╔══
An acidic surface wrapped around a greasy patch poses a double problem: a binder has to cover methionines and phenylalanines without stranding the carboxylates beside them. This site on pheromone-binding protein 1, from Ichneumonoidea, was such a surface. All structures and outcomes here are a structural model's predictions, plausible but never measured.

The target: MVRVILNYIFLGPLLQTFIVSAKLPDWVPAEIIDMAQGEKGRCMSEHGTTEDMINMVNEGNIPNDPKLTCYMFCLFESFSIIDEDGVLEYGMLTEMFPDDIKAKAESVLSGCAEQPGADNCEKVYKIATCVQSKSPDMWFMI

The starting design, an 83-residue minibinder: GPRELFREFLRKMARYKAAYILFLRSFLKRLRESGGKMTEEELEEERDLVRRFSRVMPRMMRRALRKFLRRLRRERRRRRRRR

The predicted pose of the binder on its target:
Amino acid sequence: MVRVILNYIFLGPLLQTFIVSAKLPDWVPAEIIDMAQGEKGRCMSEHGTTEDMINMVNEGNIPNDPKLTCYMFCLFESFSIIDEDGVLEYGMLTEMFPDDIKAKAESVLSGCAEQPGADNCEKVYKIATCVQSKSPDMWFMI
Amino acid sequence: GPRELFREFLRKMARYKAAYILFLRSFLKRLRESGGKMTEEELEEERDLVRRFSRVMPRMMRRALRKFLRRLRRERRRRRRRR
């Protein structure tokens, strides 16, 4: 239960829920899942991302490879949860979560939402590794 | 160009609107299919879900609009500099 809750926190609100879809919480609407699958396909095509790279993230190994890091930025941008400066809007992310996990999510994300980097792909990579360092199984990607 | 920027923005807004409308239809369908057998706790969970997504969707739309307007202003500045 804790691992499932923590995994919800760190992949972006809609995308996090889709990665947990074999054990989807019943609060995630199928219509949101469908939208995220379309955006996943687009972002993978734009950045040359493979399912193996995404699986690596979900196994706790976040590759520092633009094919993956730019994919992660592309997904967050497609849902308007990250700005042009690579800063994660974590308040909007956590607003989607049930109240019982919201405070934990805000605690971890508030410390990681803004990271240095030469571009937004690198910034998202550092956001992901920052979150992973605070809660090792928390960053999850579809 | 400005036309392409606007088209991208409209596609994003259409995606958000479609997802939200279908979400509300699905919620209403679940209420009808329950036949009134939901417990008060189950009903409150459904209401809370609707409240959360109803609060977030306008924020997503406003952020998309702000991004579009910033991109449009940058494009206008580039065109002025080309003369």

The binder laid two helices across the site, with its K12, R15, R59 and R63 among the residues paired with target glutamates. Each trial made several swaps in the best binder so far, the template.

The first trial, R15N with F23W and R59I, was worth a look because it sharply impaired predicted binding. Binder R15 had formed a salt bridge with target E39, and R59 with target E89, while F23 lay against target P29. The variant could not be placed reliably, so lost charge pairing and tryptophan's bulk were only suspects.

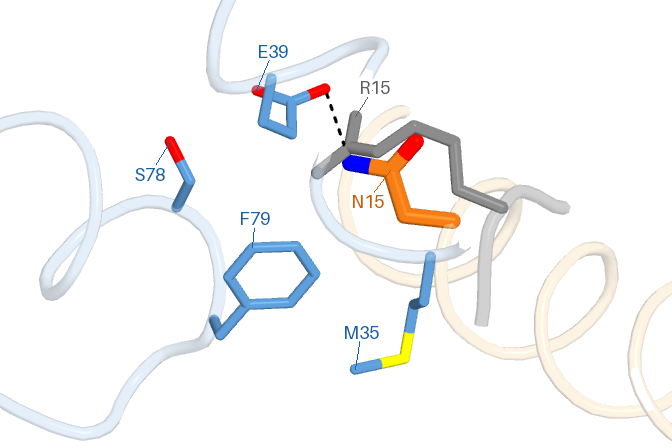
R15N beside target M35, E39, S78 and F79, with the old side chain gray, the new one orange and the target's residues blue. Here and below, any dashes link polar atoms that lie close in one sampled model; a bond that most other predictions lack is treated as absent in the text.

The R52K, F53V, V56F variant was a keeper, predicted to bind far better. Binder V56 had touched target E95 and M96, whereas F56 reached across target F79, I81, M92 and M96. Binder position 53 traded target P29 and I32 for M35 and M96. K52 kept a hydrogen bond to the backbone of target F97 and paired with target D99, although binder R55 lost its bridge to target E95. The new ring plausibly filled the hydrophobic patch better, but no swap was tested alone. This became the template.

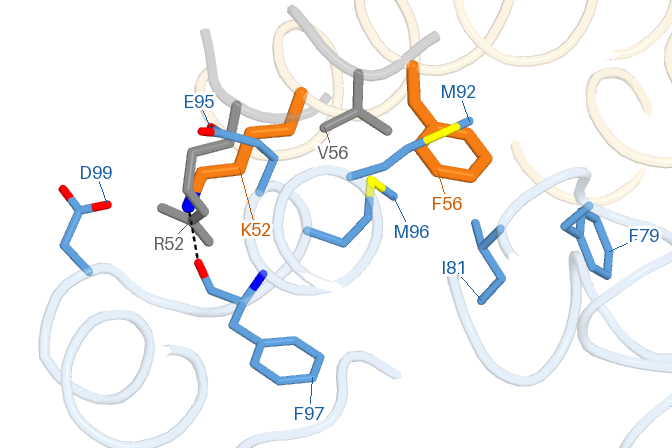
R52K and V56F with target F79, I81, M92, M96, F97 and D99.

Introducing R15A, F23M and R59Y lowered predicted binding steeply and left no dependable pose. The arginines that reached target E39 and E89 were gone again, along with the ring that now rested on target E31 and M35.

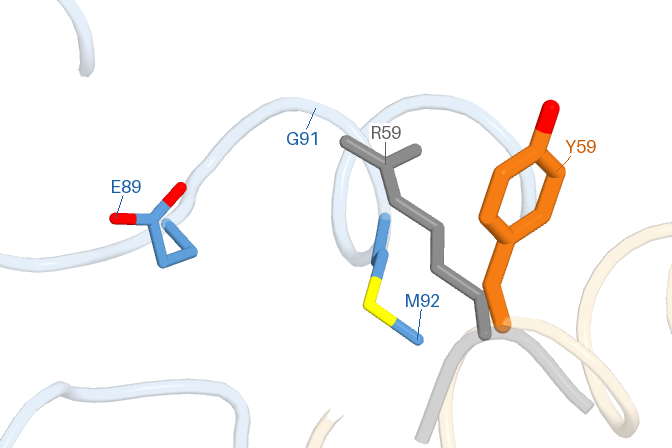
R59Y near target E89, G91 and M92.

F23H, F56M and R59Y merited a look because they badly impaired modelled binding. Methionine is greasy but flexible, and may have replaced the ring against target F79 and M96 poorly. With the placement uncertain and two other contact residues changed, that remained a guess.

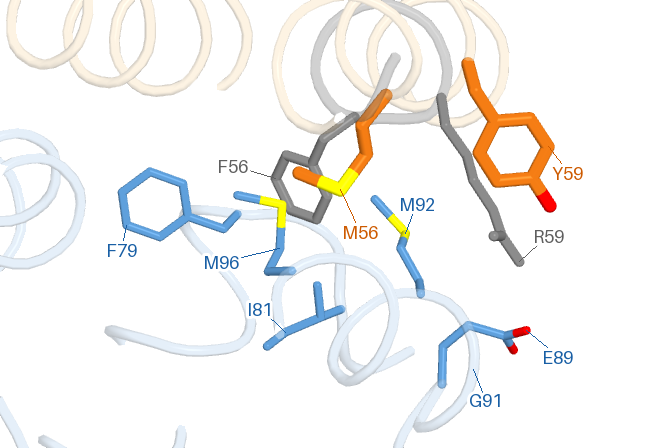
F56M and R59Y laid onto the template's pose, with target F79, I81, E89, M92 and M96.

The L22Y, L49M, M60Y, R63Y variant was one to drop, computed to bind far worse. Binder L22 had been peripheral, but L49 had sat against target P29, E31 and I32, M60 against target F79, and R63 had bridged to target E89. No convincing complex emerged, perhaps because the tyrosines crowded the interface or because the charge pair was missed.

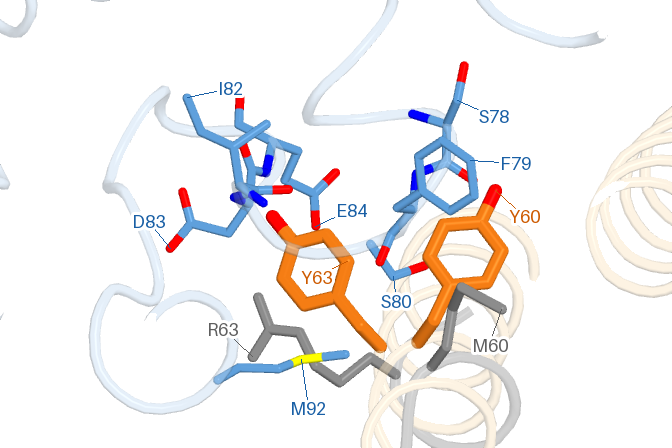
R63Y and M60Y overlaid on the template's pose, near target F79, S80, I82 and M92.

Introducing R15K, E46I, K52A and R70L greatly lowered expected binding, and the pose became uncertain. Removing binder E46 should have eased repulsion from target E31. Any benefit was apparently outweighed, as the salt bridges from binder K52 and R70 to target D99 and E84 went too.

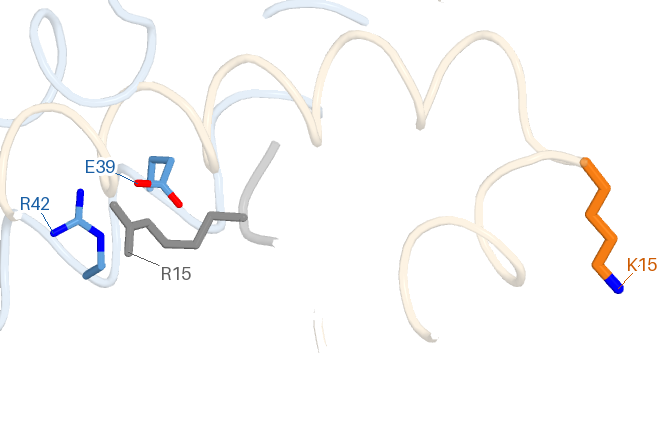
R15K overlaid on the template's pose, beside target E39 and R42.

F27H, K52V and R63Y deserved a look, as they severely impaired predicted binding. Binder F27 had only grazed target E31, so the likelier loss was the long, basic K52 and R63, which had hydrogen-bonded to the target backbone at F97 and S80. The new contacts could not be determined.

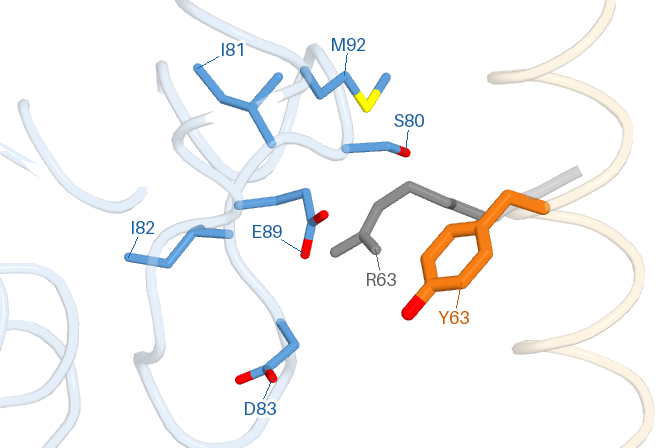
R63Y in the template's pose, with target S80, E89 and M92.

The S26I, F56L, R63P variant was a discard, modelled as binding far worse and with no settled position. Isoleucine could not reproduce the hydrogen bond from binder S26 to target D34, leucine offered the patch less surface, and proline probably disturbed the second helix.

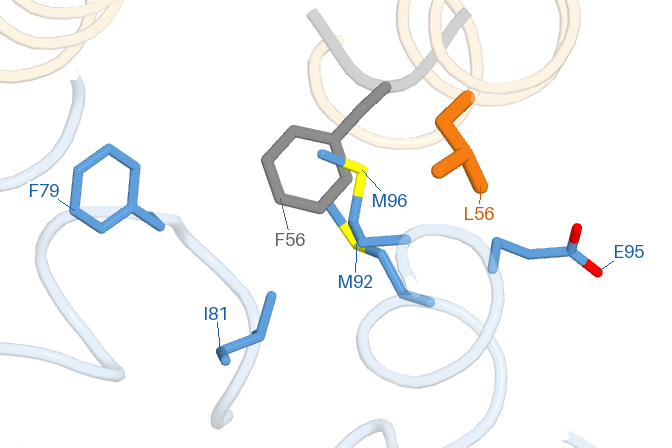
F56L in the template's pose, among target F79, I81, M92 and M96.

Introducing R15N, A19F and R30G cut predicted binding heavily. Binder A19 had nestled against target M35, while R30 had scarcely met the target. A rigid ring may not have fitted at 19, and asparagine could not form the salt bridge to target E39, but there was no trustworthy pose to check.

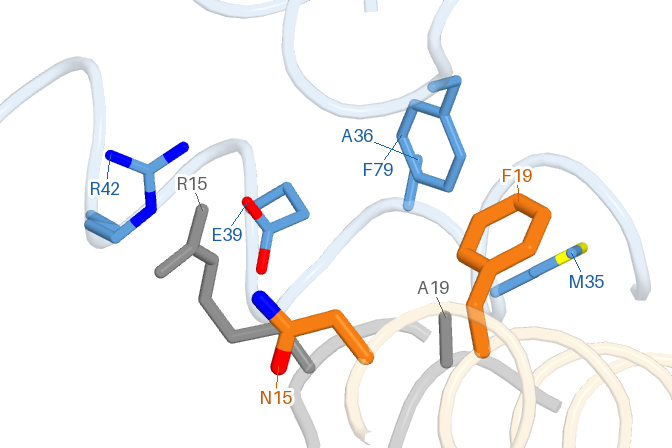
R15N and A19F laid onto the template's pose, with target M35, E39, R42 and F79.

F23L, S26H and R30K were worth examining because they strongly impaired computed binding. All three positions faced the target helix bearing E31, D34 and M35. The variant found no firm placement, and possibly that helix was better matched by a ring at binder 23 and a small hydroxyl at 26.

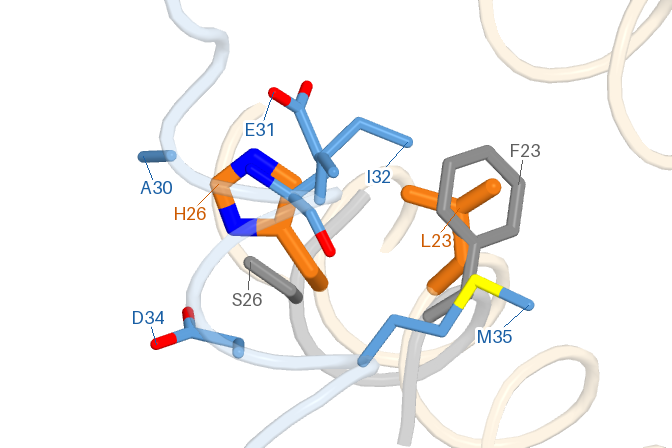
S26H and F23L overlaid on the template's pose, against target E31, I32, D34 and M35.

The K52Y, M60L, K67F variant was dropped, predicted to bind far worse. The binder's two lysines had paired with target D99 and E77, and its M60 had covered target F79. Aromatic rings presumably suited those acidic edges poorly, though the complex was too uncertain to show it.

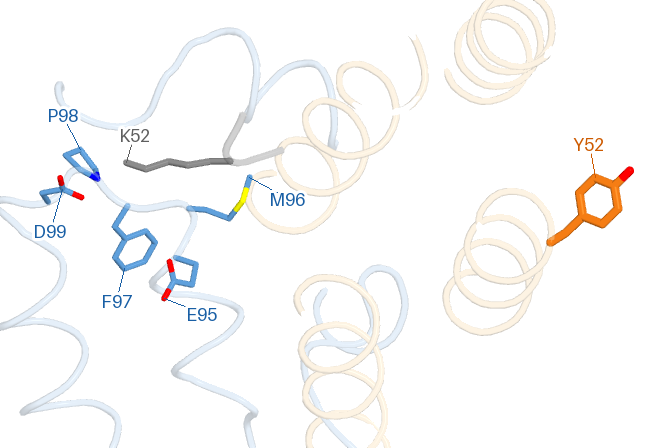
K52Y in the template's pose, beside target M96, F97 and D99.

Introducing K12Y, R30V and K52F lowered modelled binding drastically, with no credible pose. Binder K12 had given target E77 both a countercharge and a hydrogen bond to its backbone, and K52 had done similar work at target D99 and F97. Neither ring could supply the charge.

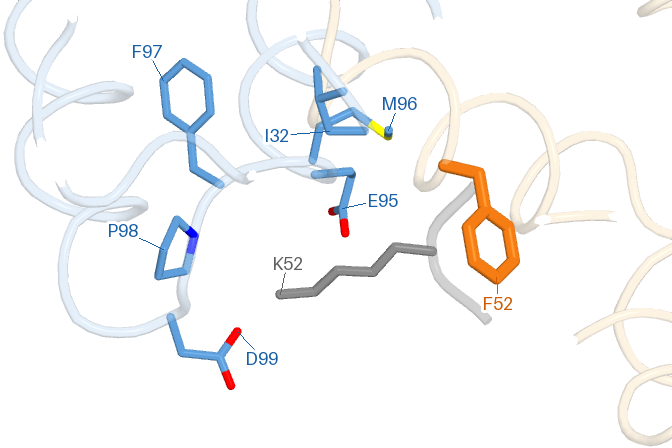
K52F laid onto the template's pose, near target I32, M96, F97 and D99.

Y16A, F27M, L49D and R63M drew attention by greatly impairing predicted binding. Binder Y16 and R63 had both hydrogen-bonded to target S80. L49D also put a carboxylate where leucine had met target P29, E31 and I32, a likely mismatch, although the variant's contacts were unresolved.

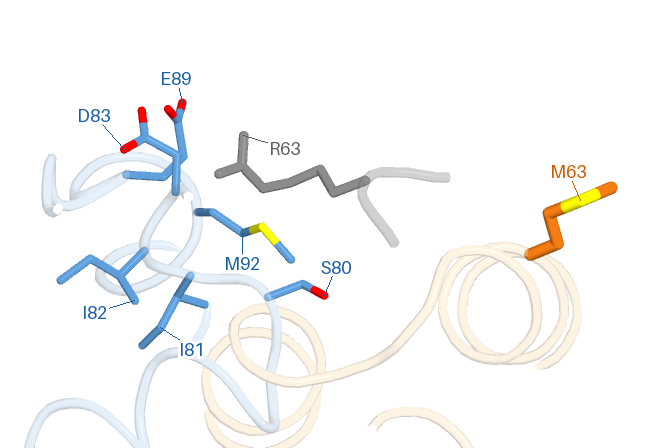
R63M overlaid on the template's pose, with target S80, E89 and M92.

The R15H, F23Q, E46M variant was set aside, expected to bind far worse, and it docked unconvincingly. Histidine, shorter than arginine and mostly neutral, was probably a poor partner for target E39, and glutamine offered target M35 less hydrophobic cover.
╚══
▶ [Your instructions] Each entry is to be returned as it stands, and each picture is to be left out.

▶ [Answer box]
An acidic surface wrapped around a greasy patch poses a double problem: a binder has to cover methionines and phenylalanines without stranding the carboxylates beside them. This site on pheromone-binding protein 1, from Ichneumonoidea, was such a surface. All structures and outcomes here are a structural model's predictions, plausible but never measured.

The target: MVRVILNYIFLGPLLQTFIVSAKLPDWVPAEIIDMAQGEKGRCMSEHGTTEDMINMVNEGNIPNDPKLTCYMFCLFESFSIIDEDGVLEYGMLTEMFPDDIKAKAESVLSGCAEQPGADNCEKVYKIATCVQSKSPDMWFMI

The starting design, an 83-residue minibinder: GPRELFREFLRKMARYKAAYILFLRSFLKRLRESGGKMTEEELEEERDLVRRFSRVMPRMMRRALRKFLRRLRRERRRRRRRR

The predicted pose of the binder on its target:
Amino acid sequence: MVRVILNYIFLGPLLQTFIVSAKLPDWVPAEIIDMAQGEKGRCMSEHGTTEDMINMVNEGNIPNDPKLTCYMFCLFESFSIIDEDGVLEYGMLTEMFPDDIKAKAESVLSGCAEQPGADNCEKVYKIATCVQSKSPDMWFMI
Amino acid sequence: GPRELFREFLRKMARYKAAYILFLRSFLKRLRESGGKMTEEELEEERDLVRRFSRVMPRMMRRALRKFLRRLRRERRRRRRRR
């Protein structure tokens, strides 16, 4: 239960829920899942991302490879949860979560939402590794 | 160009609107299919879900609009500099 809750926190609100879809919480609407699958396909095509790279993230190994890091930025941008400066809007992310996990999510994300980097792909990579360092199984990607 | 920027923005807004409308239809369908057998706790969970997504969707739309307007202003500045 804790691992499932923590995994919800760190992949972006809609995308996090889709990665947990074999054990989807019943609060995630199928219509949101469908939208995220379309955006996943687009972002993978734009950045040359493979399912193996995404699986690596979900196994706790976040590759520092633009094919993956730019994919992660592309997904967050497609849902308007990250700005042009690579800063994660974590308040909007956590607003989607049930109240019982919201405070934990805000605690971890508030410390990681803004990271240095030469571009937004690198910034998202550092956001992901920052979150992973605070809660090792928390960053999850579809 | 400005036309392409606007088209991208409209596609994003259409995606958000479609997802939200279908979400509300699905919620209403679940209420009808329950036949009134939901417990008060189950009903409150459904209401809370609707409240959360109803609060977030306008924020997503406003952020998309702000991004579009910033991109449009940058494009206008580039065109002025080309003369």

The binder laid two helices across the site, with its K12, R15, R59 and R63 among the residues paired with target glutamates. Each trial made several swaps in the best binder so far, the template.

The first trial, R15N with F23W and R59I, was worth a look because it sharply impaired predicted binding. Binder R15 had formed a salt bridge with target E39, and R59 with target E89, while F23 lay against target P29. The variant could not be placed reliably, so lost charge pairing and tryptophan's bulk were only suspects.

R15N beside target M35, E39, S78 and F79, with the old side chain gray, the new one orange and the target's residues blue. Here and below, any dashes link polar atoms that lie close in one sampled model; a bond that most other predictions lack is treated as absent in the text.

The R52K, F53V, V56F variant was a keeper, predicted to bind far better. Binder V56 had touched target E95 and M96, whereas F56 reached across target F79, I81, M92 and M96. Binder position 53 traded target P29 and I32 for M35 and M96. K52 kept a hydrogen bond to the backbone of target F97 and paired with target D99, although binder R55 lost its bridge to target E95. The new ring plausibly filled the hydrophobic patch better, but no swap was tested alone. This became the template.

R52K and V56F with target F79, I81, M92, M96, F97 and D99.

Introducing R15A, F23M and R59Y lowered predicted binding steeply and left no dependable pose. The arginines that reached target E39 and E89 were gone again, along with the ring that now rested on target E31 and M35.

R59Y near target E89, G91 and M92.

F23H, F56M and R59Y merited a look because they badly impaired modelled binding. Methionine is greasy but flexible, and may have replaced the ring against target F79 and M96 poorly. With the placement uncertain and two other contact residues changed, that remained a guess.

F56M and R59Y laid onto the template's pose, with target F79, I81, E89, M92 and M96.

The L22Y, L49M, M60Y, R63Y variant was one to drop, computed to bind far worse. Binder L22 had been peripheral, but L49 had sat against target P29, E31 and I32, M60 against target F79, and R63 had bridged to target E89. No convincing complex emerged, perhaps because the tyrosines crowded the interface or because the charge pair was missed.

R63Y and M60Y overlaid on the template's pose, near target F79, S80, I82 and M92.

Introducing R15K, E46I, K52A and R70L greatly lowered expected binding, and the pose became uncertain. Removing binder E46 should have eased repulsion from target E31. Any benefit was apparently outweighed, as the salt bridges from binder K52 and R70 to target D99 and E84 went too.

R15K overlaid on the template's pose, beside target E39 and R42.

F27H, K52V and R63Y deserved a look, as they severely impaired predicted binding. Binder F27 had only grazed target E31, so the likelier loss was the long, basic K52 and R63, which had hydrogen-bonded to the target backbone at F97 and S80. The new contacts could not be determined.

R63Y in the template's pose, with target S80, E89 and M92.

The S26I, F56L, R63P variant was a discard, modelled as binding far worse and with no settled position. Isoleucine could not reproduce the hydrogen bond from binder S26 to target D34, leucine offered the patch less surface, and proline probably disturbed the second helix.

F56L in the template's pose, among target F79, I81, M92 and M96.

Introducing R15N, A19F and R30G cut predicted binding heavily. Binder A19 had nestled against target M35, while R30 had scarcely met the target. A rigid ring may not have fitted at 19, and asparagine could not form the salt bridge to target E39, but there was no trustworthy pose to check.

R15N and A19F laid onto the template's pose, with target M35, E39, R42 and F79.

F23L, S26H and R30K were worth examining because they strongly impaired computed binding. All three positions faced the target helix bearing E31, D34 and M35. The variant found no firm placement, and possibly that helix was better matched by a ring at binder 23 and a small hydroxyl at 26.

S26H and F23L overlaid on the template's pose, against target E31, I32, D34 and M35.

The K52Y, M60L, K67F variant was dropped, predicted to bind far worse. The binder's two lysines had paired with target D99 and E77, and its M60 had covered target F79. Aromatic rings presumably suited those acidic edges poorly, though the complex was too uncertain to show it.

K52Y in the template's pose, beside target M96, F97 and D99.

Introducing K12Y, R30V and K52F lowered modelled binding drastically, with no credible pose. Binder K12 had given target E77 both a countercharge and a hydrogen bond to its backbone, and K52 had done similar work at target D99 and F97. Neither ring could supply the charge.

K52F laid onto the template's pose, near target I32, M96, F97 and D99.

Y16A, F27M, L49D and R63M drew attention by greatly impairing predicted binding. Binder Y16 and R63 had both hydrogen-bonded to target S80. L49D also put a carboxylate where leucine had met target P29, E31 and I32, a likely mismatch, although the variant's contacts were unresolved.

R63M overlaid on the template's pose, with target S80, E89 and M92.

The R15H, F23Q, E46M variant was set aside, expected to bind far worse, and it docked unconvincingly. Histidine, shorter than arginine and mostly neutral, was probably a poor partner for target E39, and glutamine offered target M35 less hydrophobic cover.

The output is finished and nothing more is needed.